I need the lines below from the one with "Each step mutates" down to the one with "Expert: The F58" reproduced exactly, both ends included, and nothing else.

*** Opening of Dataset records ***

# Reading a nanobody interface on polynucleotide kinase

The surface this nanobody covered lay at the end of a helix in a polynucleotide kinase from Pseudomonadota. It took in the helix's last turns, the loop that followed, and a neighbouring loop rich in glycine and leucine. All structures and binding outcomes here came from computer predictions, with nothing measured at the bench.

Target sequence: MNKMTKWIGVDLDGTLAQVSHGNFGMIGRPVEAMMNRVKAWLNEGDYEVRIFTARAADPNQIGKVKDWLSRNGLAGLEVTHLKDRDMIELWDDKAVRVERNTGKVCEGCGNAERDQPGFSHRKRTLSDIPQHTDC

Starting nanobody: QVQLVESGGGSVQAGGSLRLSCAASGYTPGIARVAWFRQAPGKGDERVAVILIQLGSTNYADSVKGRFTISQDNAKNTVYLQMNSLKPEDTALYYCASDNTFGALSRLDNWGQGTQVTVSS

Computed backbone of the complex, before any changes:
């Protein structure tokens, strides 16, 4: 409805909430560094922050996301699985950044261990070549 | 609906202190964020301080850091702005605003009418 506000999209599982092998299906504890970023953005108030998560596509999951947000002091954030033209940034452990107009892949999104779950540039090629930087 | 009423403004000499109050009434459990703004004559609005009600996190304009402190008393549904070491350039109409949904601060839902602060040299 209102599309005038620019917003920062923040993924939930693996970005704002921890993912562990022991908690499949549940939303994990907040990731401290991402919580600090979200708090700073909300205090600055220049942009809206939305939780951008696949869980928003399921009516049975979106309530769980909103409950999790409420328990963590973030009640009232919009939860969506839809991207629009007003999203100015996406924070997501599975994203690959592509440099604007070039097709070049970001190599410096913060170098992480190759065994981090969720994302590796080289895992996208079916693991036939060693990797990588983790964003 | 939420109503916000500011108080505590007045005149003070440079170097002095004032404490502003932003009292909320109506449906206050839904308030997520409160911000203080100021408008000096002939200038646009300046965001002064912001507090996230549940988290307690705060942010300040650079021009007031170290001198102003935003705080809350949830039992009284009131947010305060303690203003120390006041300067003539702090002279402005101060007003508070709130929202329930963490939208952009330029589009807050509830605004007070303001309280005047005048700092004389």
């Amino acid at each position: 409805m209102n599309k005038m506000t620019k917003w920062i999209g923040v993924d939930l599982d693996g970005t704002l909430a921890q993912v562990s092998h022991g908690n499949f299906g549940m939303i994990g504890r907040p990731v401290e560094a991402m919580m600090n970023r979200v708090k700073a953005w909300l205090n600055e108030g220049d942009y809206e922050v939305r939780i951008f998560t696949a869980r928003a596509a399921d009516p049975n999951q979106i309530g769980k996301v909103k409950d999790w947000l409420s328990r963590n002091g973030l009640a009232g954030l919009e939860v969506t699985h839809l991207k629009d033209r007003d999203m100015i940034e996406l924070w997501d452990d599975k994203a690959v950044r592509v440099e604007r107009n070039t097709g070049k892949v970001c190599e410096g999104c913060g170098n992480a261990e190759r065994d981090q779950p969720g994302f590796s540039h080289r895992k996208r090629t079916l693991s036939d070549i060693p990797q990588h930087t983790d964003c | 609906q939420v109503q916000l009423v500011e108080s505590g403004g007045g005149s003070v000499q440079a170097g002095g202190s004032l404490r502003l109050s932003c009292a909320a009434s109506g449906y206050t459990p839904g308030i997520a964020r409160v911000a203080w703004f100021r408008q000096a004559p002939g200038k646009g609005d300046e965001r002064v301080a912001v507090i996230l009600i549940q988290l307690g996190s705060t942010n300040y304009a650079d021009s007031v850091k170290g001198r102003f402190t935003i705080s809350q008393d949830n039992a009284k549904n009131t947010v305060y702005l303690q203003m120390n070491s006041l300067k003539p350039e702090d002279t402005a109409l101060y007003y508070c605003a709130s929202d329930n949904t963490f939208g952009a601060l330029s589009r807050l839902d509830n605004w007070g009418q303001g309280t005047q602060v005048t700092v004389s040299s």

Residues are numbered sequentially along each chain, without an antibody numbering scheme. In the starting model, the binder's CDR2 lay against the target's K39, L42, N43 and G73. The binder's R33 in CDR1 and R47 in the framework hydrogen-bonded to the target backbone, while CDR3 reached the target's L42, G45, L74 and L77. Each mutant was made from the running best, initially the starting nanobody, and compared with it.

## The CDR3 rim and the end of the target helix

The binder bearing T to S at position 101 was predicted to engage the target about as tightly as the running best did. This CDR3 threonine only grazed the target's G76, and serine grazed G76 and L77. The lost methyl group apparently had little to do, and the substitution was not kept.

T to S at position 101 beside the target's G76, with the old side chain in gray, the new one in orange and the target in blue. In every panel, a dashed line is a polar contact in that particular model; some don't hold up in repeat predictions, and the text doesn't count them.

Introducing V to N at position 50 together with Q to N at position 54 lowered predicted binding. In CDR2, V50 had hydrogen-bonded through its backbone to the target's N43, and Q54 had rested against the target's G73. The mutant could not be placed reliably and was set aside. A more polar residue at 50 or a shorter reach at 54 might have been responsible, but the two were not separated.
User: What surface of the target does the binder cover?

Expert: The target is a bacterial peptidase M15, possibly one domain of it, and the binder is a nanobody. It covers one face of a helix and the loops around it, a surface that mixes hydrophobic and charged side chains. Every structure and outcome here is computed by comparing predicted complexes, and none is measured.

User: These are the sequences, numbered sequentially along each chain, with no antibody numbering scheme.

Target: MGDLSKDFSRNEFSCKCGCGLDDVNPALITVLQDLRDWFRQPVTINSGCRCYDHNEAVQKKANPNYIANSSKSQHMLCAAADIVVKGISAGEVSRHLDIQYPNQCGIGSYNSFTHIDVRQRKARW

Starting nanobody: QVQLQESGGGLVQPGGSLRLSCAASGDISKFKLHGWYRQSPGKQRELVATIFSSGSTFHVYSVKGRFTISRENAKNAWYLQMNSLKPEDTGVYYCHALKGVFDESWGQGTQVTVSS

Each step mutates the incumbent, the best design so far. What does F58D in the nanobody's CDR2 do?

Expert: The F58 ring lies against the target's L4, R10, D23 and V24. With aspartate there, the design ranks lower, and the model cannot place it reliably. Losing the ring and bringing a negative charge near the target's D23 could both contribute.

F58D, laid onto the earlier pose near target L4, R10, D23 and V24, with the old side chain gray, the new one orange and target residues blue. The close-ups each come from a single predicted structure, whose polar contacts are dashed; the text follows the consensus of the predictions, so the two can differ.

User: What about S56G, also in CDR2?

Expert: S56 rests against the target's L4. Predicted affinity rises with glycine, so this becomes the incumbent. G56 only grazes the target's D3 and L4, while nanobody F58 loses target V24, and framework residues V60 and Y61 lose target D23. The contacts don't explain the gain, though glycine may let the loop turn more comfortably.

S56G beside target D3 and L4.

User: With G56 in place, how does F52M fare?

*** Close of Dataset records ***

• [Answer to this task]:
Each step mutates the incumbent, the best design so far. What does F58D in the nanobody's CDR2 do?

Expert: The F58 ring lies against the target's L4, R10, D23 and V24. With aspartate there, the design ranks lower, and the model cannot place it reliably. Losing the ring and bringing a negative charge near the target's D23 could both contribute.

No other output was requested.